Em 2010, a organização decidiu encerrar a fabricação e comercialização de móveis para se dedicar a seu ponto forte de atuação - celulose e embalagens. Heinrichs ficou encarregado de encontrar um novo investidor para a empresa.

Como já conhecia toda a operação, apresentou sua própria proposta para seu chefe. Sem revelar quanto pagou pelo negócio, ele diz que a negociação foi rápida e o montante parcelado.

Na época, a MMM já contava com um modelo de operação e de gestão independentes da grande empresa a que pertencia.
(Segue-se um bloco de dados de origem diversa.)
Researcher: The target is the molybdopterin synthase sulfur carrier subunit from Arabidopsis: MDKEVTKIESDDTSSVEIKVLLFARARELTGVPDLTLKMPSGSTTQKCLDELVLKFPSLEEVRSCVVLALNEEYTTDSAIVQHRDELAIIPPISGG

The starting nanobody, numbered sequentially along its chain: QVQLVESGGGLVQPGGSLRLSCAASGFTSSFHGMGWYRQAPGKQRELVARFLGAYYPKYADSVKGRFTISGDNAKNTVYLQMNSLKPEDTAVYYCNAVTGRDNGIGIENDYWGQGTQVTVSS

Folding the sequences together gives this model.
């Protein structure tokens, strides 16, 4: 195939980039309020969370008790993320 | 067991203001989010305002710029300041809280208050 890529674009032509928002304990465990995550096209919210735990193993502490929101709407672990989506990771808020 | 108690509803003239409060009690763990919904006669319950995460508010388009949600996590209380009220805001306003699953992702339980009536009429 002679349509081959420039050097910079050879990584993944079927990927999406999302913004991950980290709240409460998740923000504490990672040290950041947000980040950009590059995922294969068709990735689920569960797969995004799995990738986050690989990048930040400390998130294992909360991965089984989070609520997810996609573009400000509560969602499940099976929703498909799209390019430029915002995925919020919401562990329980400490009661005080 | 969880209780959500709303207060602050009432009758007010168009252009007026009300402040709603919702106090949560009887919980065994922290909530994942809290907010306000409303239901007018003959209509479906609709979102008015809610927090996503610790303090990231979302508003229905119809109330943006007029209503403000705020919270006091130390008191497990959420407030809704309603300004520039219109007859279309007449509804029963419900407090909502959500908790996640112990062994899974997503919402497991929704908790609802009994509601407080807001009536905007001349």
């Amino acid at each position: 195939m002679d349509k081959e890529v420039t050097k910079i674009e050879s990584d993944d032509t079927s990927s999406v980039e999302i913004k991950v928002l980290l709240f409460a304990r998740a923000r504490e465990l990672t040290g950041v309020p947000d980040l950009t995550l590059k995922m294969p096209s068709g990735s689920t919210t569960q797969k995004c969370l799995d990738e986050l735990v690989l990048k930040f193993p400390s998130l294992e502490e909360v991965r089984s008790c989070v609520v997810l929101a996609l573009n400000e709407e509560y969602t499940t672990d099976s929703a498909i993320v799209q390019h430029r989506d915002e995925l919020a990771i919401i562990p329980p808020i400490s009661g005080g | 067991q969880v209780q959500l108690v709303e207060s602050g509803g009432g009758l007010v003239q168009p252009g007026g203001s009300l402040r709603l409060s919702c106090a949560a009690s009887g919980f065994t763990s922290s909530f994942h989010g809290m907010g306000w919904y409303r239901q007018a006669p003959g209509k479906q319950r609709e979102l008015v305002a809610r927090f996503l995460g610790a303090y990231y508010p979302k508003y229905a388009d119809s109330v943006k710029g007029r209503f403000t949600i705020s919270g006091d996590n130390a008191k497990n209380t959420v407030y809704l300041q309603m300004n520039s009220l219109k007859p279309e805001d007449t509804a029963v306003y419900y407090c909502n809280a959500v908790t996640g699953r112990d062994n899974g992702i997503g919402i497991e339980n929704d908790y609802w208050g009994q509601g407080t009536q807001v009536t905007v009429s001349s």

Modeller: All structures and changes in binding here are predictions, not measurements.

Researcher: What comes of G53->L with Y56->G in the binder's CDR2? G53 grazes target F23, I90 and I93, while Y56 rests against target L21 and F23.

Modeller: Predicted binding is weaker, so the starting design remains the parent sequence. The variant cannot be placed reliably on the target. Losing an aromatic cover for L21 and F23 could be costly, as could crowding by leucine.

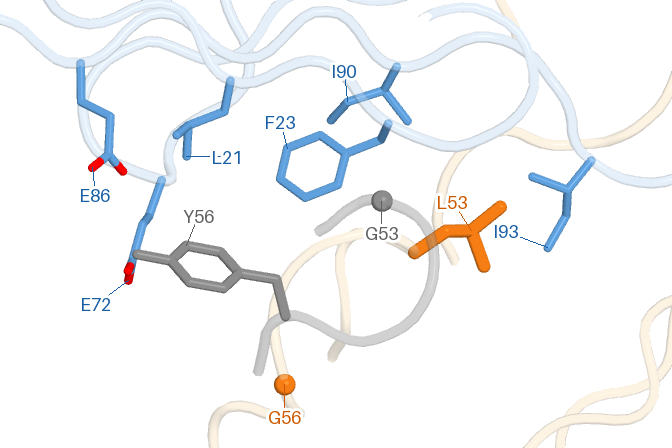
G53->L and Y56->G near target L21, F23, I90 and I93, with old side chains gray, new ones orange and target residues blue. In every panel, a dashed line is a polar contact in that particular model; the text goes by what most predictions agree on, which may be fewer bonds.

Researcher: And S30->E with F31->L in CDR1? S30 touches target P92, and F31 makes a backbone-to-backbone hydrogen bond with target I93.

O empresário deu sequência à proposta e seguiu guiando o negócio pelos valores de sustentabilidade e funcionalidade como principal posicionamento de marca.

“Quero reinventar os negócios e mostrar que a criatividade brasileira pode ser usada para agregação e geração de valor”, diz. “A inovação é constante, seja no relacionamento com o cliente, seja na forma como ele pode comprar seus produtos, seja na gestão de equipes”.